There have been documented circumstances where insurers overcharge employers for out-of-network care, Cassidy said.

“A patient comes to a doctor who’s out of network, has emergency surgery, and the doctor charges the insurance company $100,000,” he said. “The insurance company negotiates with the doctor and pays them $30,000 but bills the employer $60,000 and tells the employer, ‘We saved you $70,000.’ No, they did not, because they both knew the final price was going to be closer to 30, but they billed the employer that much more.”

Beyond the obvious affordability concerns, the issue has implications for healthcare access if it gives insurers incentives to keep providers out-of-network, Cassidy said.

AI tools could make pricing more precise

That type of opacity is spurring tech companies to engineer solutions.

“I can tell you there’s going to be an industry that is going to aggregate this information, bring it to the employer and say, ‘Wait a second, for your out of network charges, this insurer is padding their cost. This one is not, so you may think that you’re getting a better deal here, but on your out-of-network, you’re paying far more,’” Cassidy said.

A potential boon for providers in advanced transparency tools is the opportunity to slash administrative friction.

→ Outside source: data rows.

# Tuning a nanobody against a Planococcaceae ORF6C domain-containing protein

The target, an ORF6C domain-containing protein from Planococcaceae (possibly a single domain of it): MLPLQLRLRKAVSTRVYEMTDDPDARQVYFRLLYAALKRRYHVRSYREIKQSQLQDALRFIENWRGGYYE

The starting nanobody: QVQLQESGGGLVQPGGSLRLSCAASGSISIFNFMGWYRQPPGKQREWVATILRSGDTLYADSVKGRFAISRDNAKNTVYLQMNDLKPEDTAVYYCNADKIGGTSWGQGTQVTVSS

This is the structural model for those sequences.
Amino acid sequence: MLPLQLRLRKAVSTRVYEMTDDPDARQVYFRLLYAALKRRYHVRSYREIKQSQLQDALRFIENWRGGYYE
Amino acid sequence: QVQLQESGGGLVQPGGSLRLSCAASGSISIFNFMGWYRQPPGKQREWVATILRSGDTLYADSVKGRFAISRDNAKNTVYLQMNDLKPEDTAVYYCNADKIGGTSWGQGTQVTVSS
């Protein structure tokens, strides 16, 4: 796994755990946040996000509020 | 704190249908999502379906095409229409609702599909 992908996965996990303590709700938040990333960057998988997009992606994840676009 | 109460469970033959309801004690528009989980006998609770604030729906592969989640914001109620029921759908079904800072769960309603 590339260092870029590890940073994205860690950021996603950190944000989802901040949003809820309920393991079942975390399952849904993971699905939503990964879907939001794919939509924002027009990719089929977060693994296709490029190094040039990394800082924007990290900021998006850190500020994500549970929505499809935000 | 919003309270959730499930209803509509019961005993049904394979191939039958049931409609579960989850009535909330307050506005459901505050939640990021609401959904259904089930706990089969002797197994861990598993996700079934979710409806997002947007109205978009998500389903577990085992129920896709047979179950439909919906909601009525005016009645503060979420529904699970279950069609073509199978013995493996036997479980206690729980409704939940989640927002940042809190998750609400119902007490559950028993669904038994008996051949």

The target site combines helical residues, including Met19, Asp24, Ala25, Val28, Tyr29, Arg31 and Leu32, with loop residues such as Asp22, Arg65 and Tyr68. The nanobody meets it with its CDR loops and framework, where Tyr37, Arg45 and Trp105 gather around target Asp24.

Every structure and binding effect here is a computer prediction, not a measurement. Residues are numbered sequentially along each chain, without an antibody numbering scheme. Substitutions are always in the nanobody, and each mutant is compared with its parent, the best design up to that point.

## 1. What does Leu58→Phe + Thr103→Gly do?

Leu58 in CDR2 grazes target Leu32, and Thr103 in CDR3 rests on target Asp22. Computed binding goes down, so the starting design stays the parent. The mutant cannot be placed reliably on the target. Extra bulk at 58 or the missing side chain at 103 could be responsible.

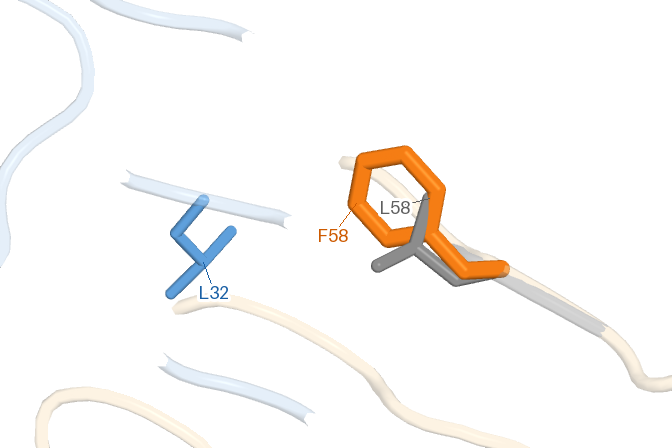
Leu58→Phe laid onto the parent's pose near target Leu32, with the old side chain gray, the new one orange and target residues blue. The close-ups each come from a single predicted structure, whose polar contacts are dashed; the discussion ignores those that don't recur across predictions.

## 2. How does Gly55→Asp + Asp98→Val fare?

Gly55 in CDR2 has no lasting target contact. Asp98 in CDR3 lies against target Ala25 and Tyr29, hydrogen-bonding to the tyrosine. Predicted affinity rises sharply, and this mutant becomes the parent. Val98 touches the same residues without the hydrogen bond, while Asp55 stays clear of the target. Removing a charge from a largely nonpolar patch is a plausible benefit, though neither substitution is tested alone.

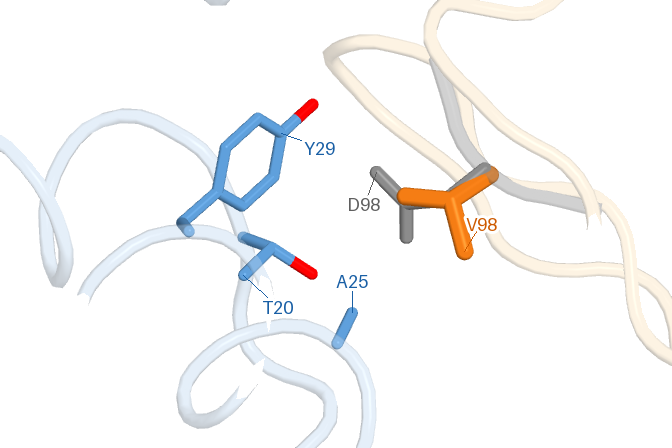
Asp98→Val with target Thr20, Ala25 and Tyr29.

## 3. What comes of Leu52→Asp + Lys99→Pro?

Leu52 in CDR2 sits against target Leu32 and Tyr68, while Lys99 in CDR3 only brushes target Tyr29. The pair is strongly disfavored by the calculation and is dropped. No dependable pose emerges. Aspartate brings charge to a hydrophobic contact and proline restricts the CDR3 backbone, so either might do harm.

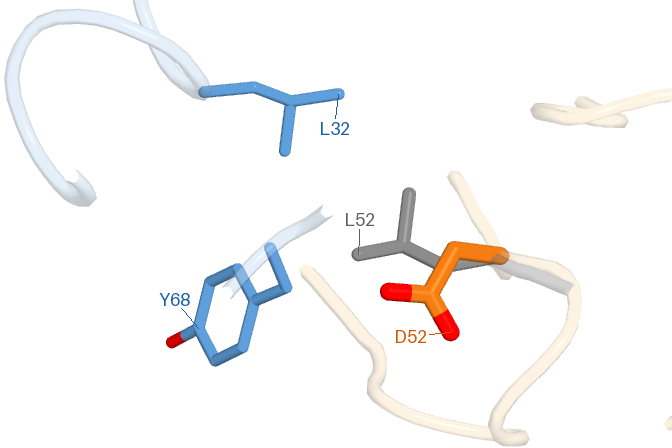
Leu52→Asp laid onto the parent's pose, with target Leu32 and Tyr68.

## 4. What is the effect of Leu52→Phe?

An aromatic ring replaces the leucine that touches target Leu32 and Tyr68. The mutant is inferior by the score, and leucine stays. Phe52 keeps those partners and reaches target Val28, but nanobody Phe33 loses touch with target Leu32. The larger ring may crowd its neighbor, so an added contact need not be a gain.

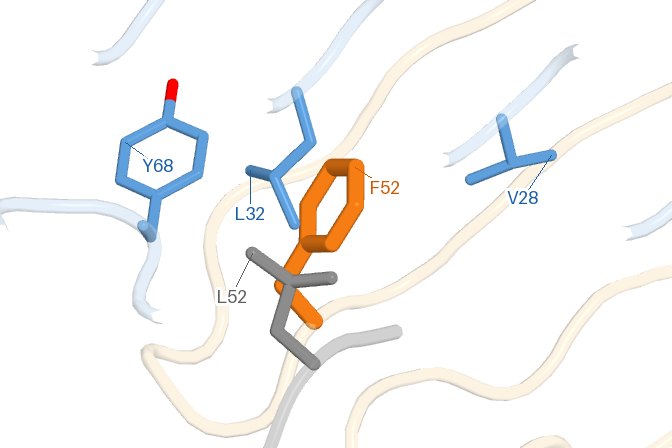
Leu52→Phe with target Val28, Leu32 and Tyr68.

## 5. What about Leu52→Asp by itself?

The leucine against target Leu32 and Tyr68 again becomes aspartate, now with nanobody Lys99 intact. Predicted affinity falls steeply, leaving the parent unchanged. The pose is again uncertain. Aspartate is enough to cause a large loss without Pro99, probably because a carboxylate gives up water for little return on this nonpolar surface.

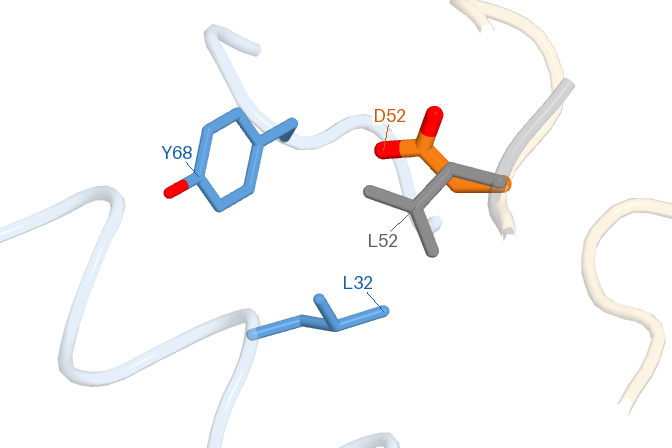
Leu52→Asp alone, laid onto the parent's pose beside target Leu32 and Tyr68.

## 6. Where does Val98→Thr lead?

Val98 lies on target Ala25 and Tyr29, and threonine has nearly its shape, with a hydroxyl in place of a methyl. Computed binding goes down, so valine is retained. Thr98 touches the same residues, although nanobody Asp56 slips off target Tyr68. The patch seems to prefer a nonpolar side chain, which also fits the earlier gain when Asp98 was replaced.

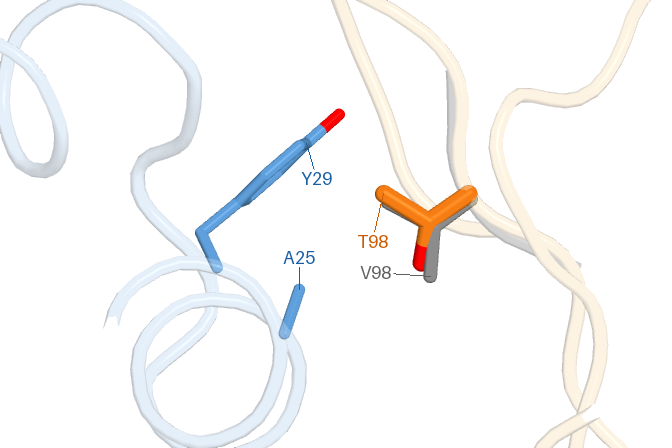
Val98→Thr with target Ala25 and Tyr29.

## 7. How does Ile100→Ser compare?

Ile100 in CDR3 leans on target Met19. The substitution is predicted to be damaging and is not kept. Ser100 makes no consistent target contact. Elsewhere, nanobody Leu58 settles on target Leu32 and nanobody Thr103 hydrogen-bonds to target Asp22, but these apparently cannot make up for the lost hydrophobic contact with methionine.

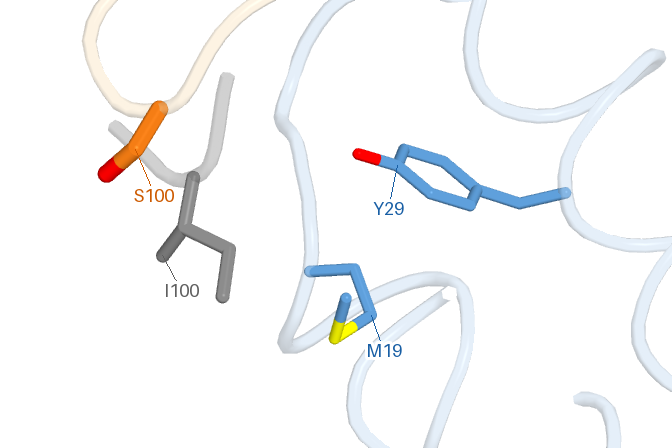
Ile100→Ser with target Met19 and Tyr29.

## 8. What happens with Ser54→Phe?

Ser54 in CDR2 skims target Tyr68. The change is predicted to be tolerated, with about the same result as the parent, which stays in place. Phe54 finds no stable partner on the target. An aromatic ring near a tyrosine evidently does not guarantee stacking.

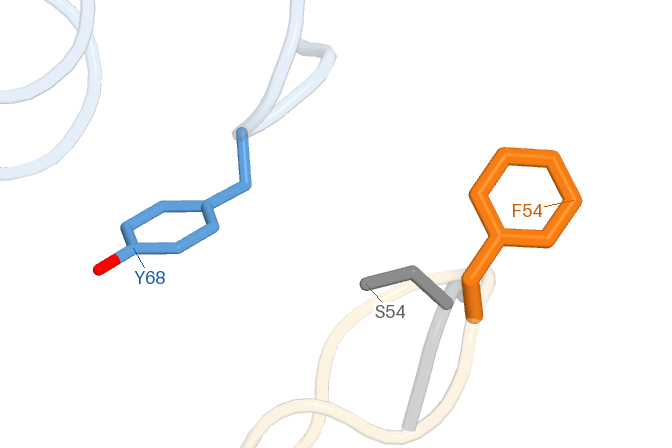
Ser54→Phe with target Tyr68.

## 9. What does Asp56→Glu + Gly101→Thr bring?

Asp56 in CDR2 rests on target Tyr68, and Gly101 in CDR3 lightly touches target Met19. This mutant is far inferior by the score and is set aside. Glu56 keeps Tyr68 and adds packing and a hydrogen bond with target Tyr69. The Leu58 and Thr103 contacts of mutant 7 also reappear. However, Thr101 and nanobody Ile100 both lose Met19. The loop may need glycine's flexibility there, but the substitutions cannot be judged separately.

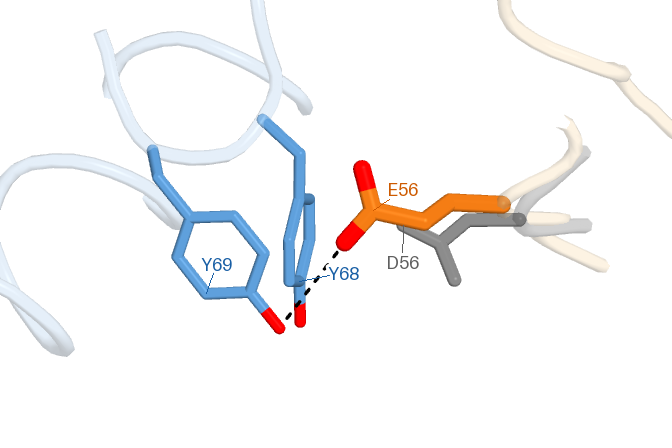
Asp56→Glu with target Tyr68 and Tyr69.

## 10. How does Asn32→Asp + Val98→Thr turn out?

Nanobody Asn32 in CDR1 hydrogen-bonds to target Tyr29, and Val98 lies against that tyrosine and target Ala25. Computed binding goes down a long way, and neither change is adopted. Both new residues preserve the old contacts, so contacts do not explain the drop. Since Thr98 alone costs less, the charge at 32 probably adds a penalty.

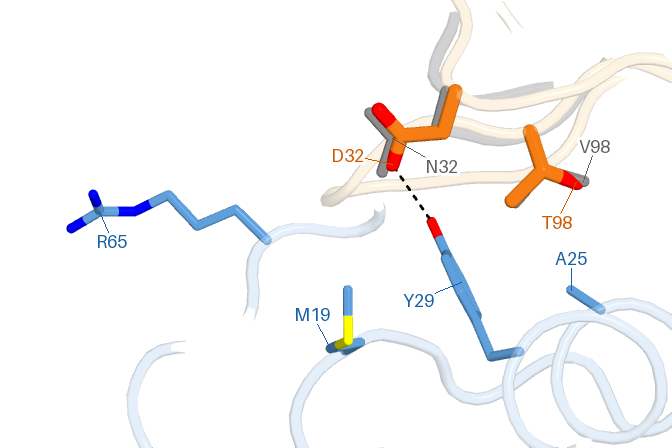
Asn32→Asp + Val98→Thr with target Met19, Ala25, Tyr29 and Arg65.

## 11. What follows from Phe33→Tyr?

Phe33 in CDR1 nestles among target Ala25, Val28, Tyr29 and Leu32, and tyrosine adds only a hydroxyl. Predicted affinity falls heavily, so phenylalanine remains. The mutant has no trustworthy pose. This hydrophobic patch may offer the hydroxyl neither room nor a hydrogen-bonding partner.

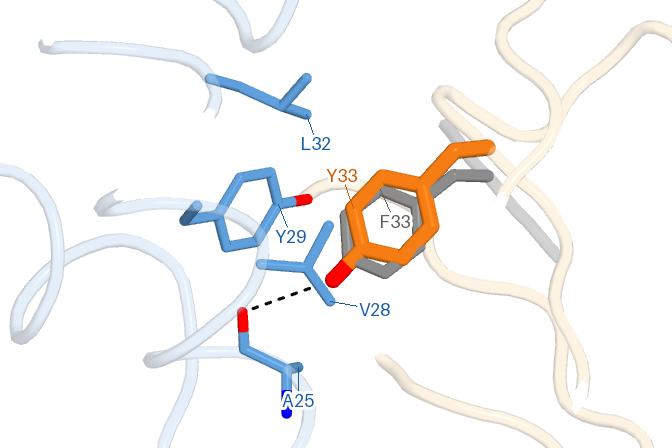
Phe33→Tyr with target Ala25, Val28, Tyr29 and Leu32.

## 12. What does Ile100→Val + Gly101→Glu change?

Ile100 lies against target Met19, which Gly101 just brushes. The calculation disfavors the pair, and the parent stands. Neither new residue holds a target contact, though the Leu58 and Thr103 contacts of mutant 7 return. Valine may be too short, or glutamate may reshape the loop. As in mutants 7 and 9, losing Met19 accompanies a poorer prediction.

Mechanisms such as Apple Pay would be embedded in the tools.

“[The patient] would immediately pay,” Cassidy said. “Instead of some of that money going to processing your payment, it’s just going to be deducted from your account, and so [providers] get greater efficiency on the account as well.

“If they pay you $100, instead of $15 of that being for your office overhead — or probably more like $35 — now it would be like $98 will be going to support your practice, and only $2 for overhead.”